In civil law, there are generally two parties to a lawsuit who are seeking a resolution to some sort of dispute. For example, a person who has been injured through another person's negligence, such as in a car accident, is seeking some sort of compensation for their injury and loss. It also could be a party who is suing another party over a contract dispute, such as a person who is suing a builder for not properly completing promised work, or perhaps the builder who believes he has completed the work properly but is not being paid. In these types of cases, both parties will present their cases, and the court will try to find an equitable solution to the dispute, usually by ordering one party to pay damages to another party. Civil law is a very broad area of the law and can arise out of many situations including employment relationships, landlord and tenant relationships, business transactions, and even family relationships and child custody.
Criminal law is very different. In criminal cases, one party is the defendant, or person who is accused of committing a crime, or violation of statute. The other party is generally a prosecutor who represents the state or the people. In a criminal case, the prosecutor must prove beyond a reasonable doubt that the person committed the crime, and the defendant presents their defense. The court or a jury then decides if the person is guilty or not guilty and then will sentence the person to some form of punishment for their crime which is usually either a fine or imprisonment.
According to William Geldart, Introduction to English Law 146 (D.C.M. Yardley ed., 9th ed. 1984),
"The difference between civil law and criminal law turns on the difference between two different objects which law seeks to pursue - redress or punishment. The object of civil law is the redress of wrongs by compelling compensation or restitution: the wrongdoer is not punished; he only suffers so much harm as is necessary to make good the wrong he has done. The person who has suffered gets a definite benefit from the law, or at least he avoids a loss.
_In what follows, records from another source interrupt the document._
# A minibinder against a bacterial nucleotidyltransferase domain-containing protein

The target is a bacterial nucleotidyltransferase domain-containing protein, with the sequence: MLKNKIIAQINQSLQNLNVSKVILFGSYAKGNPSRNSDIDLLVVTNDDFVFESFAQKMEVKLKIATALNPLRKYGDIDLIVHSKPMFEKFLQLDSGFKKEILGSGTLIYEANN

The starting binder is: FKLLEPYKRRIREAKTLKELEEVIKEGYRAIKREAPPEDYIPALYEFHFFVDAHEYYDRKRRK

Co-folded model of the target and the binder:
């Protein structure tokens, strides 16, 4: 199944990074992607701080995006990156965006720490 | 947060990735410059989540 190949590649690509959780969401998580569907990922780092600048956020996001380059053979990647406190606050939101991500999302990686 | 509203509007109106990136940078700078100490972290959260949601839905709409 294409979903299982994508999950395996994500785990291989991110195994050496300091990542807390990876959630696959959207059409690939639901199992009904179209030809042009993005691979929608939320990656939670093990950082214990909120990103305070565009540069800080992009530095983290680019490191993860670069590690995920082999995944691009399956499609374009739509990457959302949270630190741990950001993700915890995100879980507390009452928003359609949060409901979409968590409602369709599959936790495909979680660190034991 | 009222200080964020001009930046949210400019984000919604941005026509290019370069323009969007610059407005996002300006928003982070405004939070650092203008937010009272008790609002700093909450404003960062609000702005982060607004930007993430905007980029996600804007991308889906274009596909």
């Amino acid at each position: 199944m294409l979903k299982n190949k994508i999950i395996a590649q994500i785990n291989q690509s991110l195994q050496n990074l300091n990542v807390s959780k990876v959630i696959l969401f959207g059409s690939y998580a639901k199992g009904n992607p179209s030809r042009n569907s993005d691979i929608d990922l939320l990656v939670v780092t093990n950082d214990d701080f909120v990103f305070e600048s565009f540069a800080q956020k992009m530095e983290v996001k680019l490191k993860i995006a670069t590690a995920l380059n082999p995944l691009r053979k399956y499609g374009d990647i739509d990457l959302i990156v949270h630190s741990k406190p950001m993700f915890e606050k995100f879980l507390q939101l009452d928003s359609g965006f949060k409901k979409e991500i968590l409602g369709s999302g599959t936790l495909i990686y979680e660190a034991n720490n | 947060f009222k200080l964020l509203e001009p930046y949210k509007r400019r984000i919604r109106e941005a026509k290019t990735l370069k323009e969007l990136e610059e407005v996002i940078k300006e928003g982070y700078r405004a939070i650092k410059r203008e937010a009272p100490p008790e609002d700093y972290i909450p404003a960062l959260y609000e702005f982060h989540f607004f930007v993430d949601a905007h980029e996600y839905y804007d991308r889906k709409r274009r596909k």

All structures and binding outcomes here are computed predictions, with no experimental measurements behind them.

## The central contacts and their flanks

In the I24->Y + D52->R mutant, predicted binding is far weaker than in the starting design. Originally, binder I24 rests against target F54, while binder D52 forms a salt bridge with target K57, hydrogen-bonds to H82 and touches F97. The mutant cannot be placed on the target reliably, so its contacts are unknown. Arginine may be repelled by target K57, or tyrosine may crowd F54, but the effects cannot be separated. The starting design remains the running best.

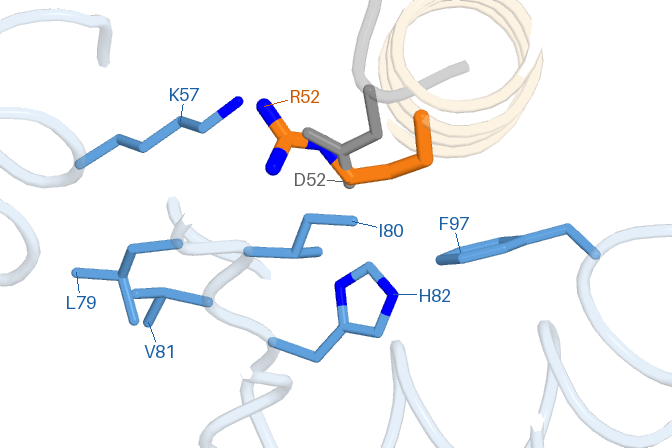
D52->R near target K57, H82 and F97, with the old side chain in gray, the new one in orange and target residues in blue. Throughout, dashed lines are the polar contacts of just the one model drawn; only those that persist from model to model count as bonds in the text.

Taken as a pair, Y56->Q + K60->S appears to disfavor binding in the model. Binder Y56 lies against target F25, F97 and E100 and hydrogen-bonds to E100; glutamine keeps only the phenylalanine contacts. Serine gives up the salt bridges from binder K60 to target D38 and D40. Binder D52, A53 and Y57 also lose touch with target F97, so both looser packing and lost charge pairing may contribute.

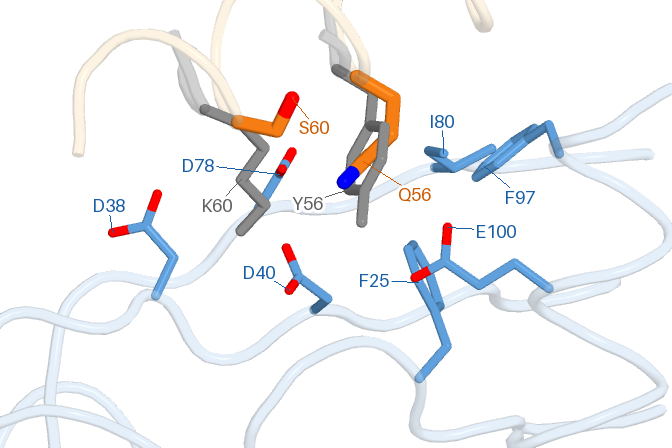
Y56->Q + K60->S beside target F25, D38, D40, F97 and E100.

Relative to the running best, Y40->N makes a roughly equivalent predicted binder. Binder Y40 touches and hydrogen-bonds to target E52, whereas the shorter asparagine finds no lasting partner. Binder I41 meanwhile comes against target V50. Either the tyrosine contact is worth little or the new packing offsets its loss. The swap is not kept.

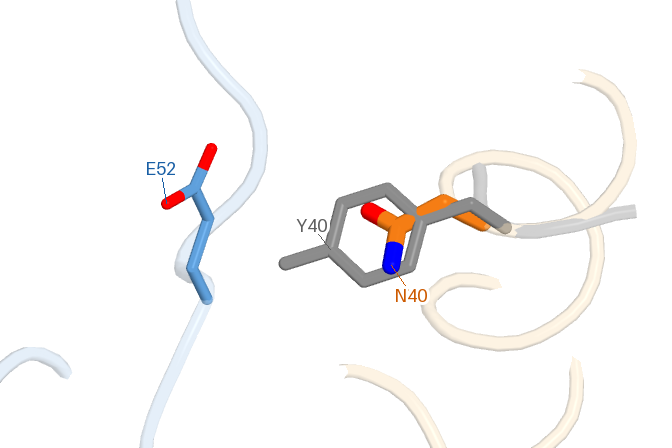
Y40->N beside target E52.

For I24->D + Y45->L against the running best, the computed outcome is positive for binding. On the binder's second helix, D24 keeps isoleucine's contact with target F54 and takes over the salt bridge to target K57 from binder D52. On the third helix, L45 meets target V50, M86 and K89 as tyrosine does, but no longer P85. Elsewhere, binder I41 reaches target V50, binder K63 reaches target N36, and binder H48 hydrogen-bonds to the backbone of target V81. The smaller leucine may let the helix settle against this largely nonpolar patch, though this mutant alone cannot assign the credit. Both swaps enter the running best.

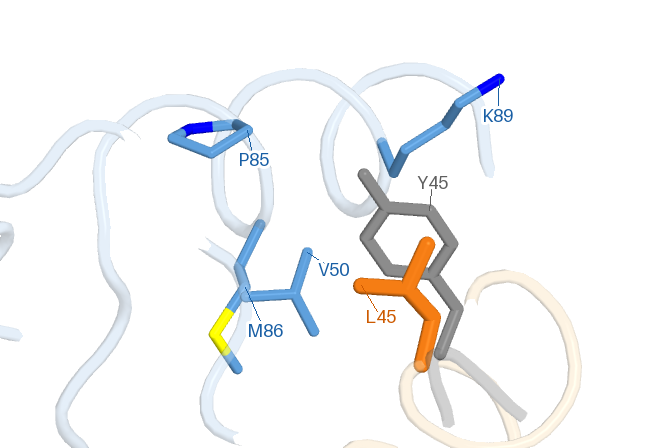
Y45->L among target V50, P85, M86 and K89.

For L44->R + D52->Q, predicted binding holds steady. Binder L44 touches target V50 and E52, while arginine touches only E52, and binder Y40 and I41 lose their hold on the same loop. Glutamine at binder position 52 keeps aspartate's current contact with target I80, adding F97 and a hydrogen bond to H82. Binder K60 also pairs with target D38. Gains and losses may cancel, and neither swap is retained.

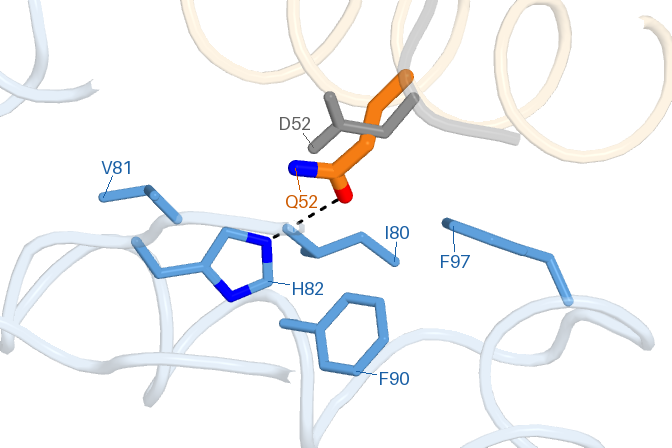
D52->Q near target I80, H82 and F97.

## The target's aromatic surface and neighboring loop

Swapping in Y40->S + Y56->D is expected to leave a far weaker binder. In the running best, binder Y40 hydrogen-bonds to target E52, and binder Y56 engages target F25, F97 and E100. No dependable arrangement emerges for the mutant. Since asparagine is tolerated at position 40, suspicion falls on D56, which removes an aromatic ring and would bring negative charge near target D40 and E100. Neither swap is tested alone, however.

On the other hand, in the case of crimes, the main object of the law is to punish the wrongdoer; to give him and others a strong inducement not to commit same or similar crimes, to reform him if possible and perhaps to satisfy the public sense that wrongdoing ought to meet with retribution.”

In addition to these major differences, there are many procedural differences between criminal and civil law. There are usually distinct rules of evidence, rules of procedure, and burdens of proof, and the cases are generally held in different courts. It is therefore important to be represented by an attorney who is experienced in practicing in the respective area of law in which you need representation.